Alright, this complaint isn't strictly reserved for Star Trek, but a lot of sci-fi in general. Why do they always have to talk up humans? Oh, it's so uniquely human, oh humans have this something something that makes them special, etc, etc, etc. It gets nauseating.

Also, are humans the only species to interbreed with others? If someone is half something, it's always half-human half something else. I guess it makes sense, since humans are the vast majority of the Federation apparently.
 
I warn you now, Alexander Rozhenko will become the next "Scrappy" of the series. In ways you can't imagine.
For what it's worth, Alexander has become a bonafied badass by the time of Star Trek Online. Hell, he was even tolerable for the few episodes of DS9 he was in.

Also, are humans the only species to interbreed with others? If someone is half something, it's always half-human half something else. I guess it makes sense, since humans are the vast majority of the Federation apparently.

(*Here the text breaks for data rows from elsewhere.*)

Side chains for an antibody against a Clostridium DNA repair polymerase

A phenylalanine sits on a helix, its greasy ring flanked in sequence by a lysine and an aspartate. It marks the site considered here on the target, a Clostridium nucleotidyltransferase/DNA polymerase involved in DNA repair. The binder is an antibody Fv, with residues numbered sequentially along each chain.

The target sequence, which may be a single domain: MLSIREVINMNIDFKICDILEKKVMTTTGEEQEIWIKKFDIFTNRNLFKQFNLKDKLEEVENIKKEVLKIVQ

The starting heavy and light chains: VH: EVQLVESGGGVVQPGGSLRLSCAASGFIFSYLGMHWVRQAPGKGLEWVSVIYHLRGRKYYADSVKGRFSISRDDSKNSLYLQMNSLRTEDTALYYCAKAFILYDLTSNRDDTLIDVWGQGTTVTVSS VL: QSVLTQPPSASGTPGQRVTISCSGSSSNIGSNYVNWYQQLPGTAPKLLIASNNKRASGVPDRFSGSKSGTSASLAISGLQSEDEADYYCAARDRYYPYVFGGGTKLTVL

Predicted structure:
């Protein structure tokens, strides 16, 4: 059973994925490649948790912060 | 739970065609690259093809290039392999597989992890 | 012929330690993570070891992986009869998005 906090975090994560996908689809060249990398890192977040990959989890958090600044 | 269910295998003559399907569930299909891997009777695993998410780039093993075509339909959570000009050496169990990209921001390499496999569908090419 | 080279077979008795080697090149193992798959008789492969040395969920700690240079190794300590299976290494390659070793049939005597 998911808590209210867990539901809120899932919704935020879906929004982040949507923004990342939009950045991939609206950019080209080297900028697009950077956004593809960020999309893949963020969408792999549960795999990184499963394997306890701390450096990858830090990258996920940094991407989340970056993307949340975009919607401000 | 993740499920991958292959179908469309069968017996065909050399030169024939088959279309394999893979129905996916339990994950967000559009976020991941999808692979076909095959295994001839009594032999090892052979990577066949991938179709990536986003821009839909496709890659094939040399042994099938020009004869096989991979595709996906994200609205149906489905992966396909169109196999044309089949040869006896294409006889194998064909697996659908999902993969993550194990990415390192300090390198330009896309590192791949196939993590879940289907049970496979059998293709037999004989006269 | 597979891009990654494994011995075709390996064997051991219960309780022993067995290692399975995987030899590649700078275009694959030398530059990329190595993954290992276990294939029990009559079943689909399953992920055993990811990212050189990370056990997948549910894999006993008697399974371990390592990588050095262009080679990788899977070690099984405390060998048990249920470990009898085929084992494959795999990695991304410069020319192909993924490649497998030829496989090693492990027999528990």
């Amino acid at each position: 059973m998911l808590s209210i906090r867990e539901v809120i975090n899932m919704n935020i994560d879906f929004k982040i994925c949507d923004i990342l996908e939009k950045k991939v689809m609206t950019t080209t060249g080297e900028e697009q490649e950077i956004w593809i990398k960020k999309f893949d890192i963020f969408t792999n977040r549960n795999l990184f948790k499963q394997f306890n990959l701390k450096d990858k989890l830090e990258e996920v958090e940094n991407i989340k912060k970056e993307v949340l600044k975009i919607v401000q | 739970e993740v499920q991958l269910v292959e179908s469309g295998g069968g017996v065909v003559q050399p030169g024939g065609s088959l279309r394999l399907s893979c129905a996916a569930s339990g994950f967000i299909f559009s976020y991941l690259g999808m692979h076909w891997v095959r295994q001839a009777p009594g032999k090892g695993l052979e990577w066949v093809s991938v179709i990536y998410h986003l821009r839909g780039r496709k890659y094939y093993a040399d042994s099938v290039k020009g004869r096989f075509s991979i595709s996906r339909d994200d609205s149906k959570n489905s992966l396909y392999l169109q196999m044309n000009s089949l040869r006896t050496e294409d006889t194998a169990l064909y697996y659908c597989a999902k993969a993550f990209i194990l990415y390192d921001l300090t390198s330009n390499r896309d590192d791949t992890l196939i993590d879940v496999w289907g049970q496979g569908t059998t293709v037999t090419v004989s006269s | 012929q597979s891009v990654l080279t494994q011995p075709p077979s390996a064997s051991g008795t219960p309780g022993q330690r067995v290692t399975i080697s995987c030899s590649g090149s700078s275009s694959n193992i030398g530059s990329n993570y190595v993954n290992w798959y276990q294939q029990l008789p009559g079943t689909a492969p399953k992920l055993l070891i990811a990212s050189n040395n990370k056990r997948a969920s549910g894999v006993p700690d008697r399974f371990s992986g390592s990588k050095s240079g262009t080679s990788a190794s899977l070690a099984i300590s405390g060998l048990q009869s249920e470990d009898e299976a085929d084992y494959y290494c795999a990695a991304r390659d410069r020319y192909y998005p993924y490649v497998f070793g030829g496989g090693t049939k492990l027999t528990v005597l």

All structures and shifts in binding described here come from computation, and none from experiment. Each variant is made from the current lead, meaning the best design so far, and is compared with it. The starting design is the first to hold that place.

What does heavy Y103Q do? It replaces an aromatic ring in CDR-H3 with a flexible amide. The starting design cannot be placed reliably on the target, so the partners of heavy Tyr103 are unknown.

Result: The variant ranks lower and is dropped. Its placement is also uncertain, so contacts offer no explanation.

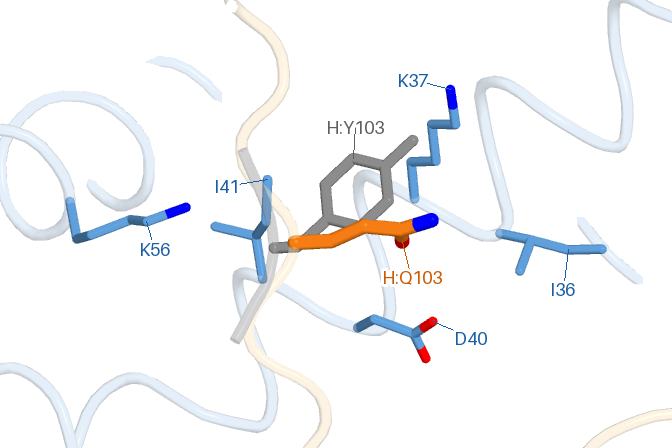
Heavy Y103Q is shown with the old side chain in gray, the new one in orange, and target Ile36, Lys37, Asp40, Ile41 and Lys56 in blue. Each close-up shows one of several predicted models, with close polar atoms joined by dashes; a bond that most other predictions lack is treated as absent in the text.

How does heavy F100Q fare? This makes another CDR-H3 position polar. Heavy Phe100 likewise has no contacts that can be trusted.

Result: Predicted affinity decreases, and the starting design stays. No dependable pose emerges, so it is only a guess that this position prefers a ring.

Virtually all the races in the universe can interbreed (with varying levels of success). It's never fully explained WHY this is possible, but it's hinted that all humaniod-type races are ether distantly related to the same species or created by it. This is why they can produce viable offspring that can reproduce in turn, unlike virtually every other instance in nature that creates an infertile monstrosity like a mule or a liger.